Knight Center
Knight Center


Twitter's new video app Vine: The next big thing in social media newsgathering?

Vine, a new app from Twitter, could be the next big thing in social media newsgathering, according to some media watchers. Released on Jan. 24, the so-called “Instagram for video,” allows users to capture six-second looping videos and share them on Twitter

The low-resolution videos are described as something closer to animated GIF files, looping back with ambient noise captured in the background. Users simply open the app, record and post what they captured, without the option of filters, editing or adding sounds. Wired described the no-frills design as “touch to shoot; scroll to play.” 

PandoDaily celebrated Vine’s potential as a tool for the practice and consumption of journalism, arguing that it arms “journalists with greater storytelling firepower in the digital form.” Hamish McKenzie wrote that the app’s ease of use, ability to capture audio, and backing from Twitter lay a strong foundation for the video sharing platform’s news potential. In an era when reporters are asked to flush themselves out into individual media brands, McKenzie argues that Vine could help online and print journalists build their personas.  

Highlighting an example of Vine capturing a fire breaking out in a San Francisco neighborhood, CNET’s Daniel Terdiman reflected on the app’s newsgathering potential on Tuesday, Feb. 5, imaging that “millions of people” could pull out their smart phone, record and share breaking news

“What if the Arab Spring, or Hurricane Sandy had been Vined?” Terdiman asked.

Poynter’s Jeff Sonderman questioned whether the unedited, more realistic nature of video would present ethical dilemmas for reporters as to when Vine clips would be appropriate, especially when covering violent events. 

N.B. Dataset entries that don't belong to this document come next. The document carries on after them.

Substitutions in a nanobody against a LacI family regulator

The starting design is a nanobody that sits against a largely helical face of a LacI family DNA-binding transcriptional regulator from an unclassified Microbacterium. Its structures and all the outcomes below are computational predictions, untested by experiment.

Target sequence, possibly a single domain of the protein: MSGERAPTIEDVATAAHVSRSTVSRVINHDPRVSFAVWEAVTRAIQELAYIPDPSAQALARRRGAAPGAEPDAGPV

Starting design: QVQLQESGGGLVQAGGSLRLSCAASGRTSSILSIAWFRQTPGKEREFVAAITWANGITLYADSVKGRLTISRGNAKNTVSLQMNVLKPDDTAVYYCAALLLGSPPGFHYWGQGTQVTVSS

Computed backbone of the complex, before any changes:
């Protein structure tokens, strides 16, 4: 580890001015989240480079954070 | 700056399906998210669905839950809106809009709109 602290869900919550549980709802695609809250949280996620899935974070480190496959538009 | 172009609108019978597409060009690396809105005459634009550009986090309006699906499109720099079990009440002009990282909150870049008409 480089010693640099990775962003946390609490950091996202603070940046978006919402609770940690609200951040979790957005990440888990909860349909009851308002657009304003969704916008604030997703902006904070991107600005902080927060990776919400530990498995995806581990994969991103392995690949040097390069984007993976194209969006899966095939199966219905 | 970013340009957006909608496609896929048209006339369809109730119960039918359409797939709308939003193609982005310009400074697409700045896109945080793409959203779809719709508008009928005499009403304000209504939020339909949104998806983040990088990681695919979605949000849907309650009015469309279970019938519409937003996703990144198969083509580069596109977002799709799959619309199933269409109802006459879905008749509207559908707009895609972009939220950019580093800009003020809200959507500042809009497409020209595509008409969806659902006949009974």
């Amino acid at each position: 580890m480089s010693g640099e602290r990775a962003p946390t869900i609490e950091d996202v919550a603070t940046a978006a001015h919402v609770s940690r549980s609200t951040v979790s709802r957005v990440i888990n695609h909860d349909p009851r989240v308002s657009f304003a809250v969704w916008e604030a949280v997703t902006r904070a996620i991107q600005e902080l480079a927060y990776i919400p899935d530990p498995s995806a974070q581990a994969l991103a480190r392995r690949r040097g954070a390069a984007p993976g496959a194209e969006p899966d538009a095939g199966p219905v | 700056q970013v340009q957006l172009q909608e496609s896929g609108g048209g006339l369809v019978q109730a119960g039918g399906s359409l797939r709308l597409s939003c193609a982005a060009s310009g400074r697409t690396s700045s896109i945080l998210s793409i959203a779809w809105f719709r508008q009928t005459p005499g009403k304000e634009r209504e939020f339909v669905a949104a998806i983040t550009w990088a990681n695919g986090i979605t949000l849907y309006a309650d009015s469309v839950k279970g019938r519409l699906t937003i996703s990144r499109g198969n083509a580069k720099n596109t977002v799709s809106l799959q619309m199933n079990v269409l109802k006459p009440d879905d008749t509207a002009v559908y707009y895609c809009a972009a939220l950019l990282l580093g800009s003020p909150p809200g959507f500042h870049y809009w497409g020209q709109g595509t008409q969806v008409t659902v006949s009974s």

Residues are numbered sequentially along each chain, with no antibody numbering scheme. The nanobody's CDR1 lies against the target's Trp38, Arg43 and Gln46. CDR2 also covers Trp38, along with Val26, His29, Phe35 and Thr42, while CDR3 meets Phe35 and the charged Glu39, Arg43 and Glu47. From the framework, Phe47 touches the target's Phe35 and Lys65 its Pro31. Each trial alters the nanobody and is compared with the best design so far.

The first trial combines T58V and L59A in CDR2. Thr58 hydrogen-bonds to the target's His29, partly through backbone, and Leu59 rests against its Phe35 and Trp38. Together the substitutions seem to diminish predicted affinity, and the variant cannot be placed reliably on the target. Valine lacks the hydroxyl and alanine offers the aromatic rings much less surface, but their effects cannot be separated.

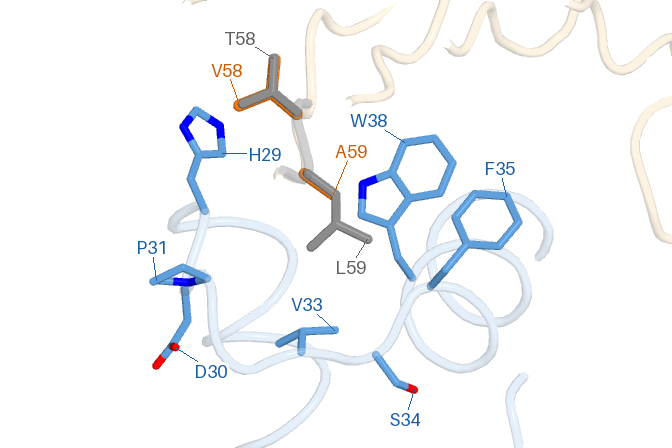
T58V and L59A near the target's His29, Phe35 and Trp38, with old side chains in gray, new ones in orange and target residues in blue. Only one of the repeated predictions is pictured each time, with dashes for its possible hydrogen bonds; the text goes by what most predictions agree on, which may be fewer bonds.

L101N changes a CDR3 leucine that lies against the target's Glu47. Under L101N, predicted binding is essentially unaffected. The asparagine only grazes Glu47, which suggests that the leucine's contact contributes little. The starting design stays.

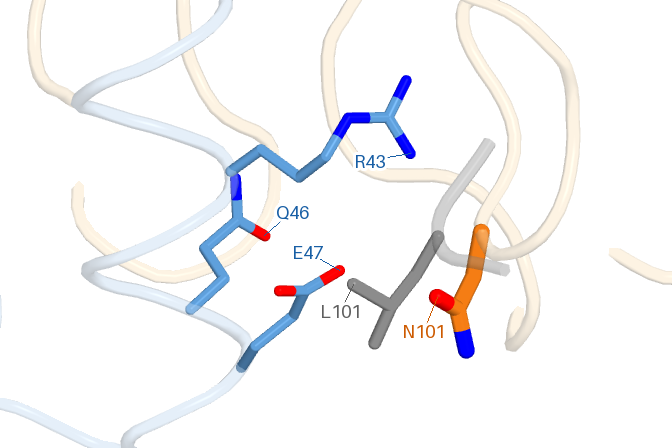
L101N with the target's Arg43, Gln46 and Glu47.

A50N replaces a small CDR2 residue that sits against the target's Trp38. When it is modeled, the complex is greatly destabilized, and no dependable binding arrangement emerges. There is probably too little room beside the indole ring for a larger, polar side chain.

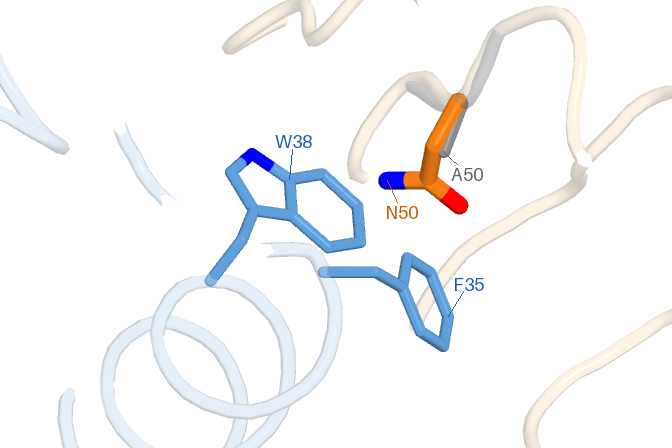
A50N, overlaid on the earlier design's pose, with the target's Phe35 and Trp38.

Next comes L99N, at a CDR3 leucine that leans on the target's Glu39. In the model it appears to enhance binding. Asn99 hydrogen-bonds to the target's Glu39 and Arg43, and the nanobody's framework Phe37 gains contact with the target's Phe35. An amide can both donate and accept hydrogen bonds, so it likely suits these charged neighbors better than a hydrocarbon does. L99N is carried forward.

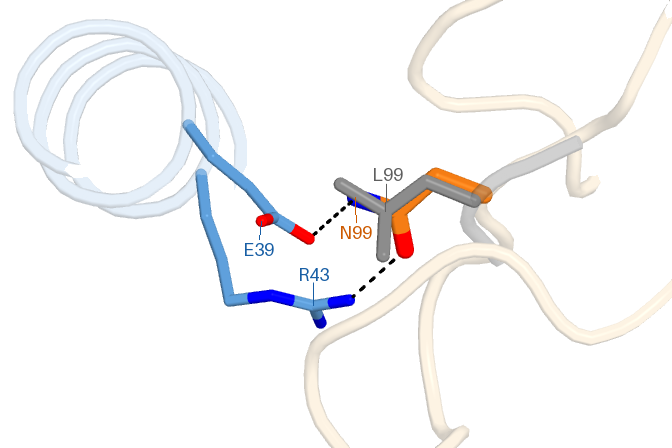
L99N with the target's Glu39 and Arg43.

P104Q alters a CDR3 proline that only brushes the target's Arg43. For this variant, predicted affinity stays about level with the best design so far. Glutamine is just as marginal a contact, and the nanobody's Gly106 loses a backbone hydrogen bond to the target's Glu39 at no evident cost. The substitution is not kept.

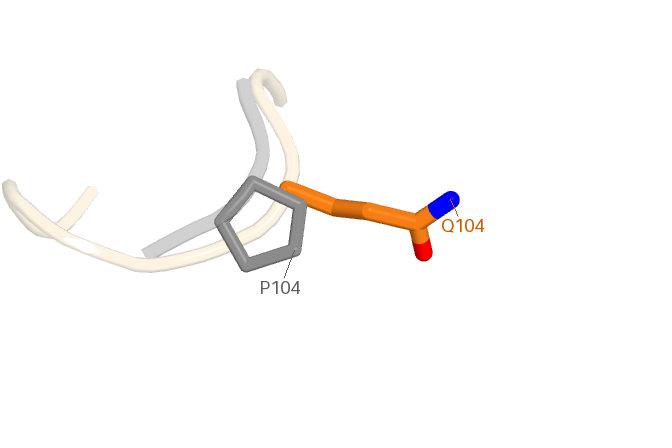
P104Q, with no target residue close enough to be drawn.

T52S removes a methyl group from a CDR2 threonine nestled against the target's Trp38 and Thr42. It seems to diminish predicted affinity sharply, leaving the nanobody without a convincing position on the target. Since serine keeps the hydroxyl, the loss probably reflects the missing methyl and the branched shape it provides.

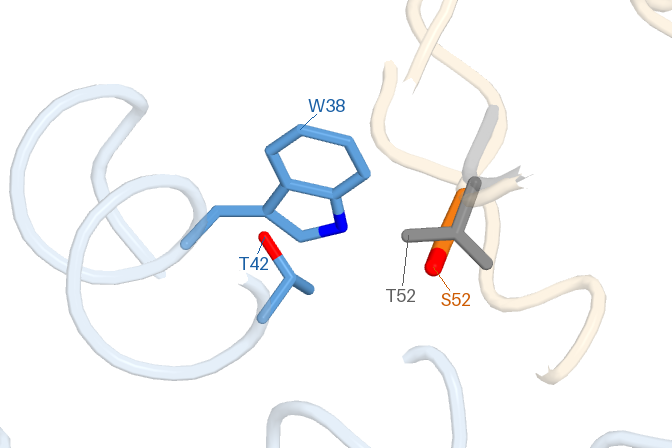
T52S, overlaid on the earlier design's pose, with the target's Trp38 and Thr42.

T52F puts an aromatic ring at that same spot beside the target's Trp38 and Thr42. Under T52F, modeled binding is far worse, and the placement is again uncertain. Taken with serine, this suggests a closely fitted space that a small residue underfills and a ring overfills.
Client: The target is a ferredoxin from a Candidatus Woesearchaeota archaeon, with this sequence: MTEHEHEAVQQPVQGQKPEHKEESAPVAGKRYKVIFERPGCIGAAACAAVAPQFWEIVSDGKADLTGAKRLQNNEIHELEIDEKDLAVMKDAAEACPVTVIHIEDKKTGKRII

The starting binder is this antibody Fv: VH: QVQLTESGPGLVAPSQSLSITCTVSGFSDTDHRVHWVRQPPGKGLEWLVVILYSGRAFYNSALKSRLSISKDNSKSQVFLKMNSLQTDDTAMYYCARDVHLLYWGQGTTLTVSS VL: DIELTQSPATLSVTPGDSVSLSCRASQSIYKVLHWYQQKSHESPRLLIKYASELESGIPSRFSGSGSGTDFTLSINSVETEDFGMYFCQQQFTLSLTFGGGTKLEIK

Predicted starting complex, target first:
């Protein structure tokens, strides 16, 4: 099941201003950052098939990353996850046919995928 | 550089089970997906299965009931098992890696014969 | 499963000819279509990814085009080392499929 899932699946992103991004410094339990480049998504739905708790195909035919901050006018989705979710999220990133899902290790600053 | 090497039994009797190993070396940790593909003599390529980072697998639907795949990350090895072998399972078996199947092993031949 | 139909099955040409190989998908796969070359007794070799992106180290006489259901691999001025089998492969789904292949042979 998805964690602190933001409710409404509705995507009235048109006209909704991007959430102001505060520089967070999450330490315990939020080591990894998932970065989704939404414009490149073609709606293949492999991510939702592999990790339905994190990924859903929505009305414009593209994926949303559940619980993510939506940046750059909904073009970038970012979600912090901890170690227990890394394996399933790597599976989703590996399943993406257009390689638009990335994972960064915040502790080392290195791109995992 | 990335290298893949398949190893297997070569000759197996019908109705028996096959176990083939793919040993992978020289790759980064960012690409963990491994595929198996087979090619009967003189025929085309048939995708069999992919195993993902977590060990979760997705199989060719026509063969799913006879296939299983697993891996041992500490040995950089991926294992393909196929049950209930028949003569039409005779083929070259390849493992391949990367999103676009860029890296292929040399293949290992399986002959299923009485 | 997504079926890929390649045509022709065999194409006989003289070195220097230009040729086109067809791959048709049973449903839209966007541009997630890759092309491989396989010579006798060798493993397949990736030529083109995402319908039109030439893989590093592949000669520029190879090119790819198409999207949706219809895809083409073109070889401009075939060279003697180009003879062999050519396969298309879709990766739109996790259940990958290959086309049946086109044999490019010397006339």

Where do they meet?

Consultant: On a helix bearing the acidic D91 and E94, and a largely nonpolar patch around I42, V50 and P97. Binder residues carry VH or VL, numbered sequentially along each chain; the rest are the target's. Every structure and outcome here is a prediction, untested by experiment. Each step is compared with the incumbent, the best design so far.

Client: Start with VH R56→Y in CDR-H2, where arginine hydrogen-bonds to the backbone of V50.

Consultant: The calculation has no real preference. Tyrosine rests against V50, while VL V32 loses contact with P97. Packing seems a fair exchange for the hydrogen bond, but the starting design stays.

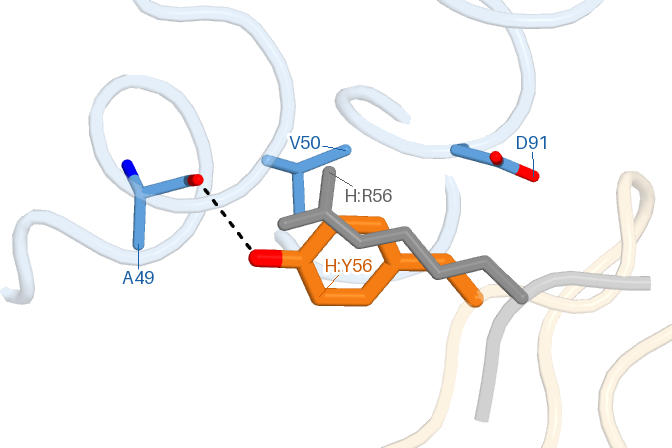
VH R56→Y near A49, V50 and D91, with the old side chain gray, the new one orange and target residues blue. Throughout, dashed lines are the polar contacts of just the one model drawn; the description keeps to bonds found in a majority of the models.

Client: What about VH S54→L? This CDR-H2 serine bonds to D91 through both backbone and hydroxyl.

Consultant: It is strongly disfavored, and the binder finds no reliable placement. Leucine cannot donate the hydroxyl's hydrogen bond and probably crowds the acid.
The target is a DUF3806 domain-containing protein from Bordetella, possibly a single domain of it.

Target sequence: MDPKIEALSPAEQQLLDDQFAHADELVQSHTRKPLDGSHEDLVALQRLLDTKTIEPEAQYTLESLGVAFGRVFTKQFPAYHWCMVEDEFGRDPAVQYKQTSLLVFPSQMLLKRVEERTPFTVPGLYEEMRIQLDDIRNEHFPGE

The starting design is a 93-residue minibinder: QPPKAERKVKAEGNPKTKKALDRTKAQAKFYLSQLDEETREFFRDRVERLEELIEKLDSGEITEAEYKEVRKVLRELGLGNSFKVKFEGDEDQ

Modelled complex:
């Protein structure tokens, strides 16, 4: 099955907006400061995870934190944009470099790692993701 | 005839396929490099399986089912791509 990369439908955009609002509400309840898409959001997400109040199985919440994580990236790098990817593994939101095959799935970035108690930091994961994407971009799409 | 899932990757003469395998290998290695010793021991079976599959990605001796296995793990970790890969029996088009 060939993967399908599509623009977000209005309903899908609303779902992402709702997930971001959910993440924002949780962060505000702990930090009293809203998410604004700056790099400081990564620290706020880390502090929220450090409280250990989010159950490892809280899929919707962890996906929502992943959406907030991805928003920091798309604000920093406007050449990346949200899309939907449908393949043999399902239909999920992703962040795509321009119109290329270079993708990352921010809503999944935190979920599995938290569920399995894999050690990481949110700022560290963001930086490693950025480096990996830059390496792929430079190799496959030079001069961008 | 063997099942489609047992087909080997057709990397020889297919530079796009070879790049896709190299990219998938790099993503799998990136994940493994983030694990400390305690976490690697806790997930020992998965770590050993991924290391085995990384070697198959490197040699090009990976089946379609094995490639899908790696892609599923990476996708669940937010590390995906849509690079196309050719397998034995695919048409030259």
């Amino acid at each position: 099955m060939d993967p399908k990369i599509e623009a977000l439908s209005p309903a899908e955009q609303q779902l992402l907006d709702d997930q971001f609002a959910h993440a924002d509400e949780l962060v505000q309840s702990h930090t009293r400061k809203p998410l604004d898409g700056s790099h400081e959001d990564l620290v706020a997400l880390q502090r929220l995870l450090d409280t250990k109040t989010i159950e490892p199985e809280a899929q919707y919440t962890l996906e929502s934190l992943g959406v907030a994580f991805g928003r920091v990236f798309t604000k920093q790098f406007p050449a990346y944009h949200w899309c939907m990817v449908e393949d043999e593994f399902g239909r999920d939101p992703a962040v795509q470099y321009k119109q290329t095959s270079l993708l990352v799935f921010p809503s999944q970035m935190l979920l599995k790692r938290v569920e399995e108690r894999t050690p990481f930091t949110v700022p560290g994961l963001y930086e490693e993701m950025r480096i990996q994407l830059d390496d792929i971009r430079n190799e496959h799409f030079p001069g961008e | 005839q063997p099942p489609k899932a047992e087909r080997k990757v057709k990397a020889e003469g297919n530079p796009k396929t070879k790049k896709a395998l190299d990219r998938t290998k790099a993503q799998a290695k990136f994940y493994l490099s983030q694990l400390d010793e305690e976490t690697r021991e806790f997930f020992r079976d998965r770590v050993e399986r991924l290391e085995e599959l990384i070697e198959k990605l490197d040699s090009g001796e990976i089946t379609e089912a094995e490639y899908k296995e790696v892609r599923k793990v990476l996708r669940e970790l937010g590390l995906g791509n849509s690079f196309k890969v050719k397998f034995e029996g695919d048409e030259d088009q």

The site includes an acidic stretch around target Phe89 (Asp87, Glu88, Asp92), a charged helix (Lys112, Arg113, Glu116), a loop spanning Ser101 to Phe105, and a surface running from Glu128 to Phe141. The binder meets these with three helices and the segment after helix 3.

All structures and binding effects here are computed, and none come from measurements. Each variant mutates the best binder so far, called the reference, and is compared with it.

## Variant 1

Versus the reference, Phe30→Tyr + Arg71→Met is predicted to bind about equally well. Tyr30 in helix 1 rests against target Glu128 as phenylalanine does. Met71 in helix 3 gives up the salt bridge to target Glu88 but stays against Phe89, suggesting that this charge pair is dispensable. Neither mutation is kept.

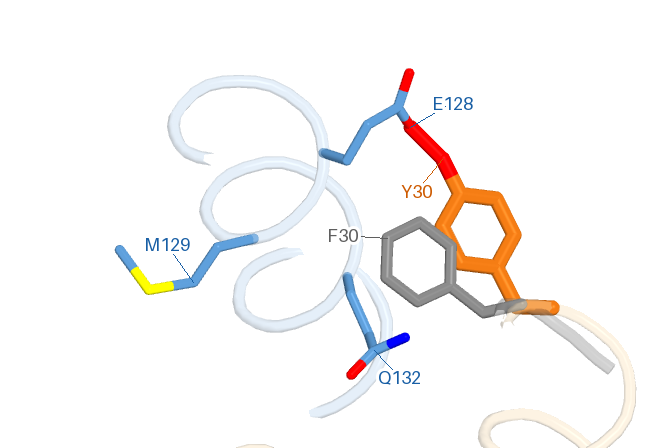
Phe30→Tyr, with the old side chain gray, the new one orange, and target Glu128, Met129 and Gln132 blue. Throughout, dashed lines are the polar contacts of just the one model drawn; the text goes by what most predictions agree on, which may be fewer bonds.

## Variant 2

Vine is not the first time short-burst video has been used by news organizations. During the 2012 election season, The Wall Street Journal announced the launch of the WSJ WorldStream, a micro-blogging platform powered by Tout featuring short videos up to 45 seconds long shot by Dow Jones reporters. Unlike Vine's The Journal said at the time, however, it would not break news with the video platform.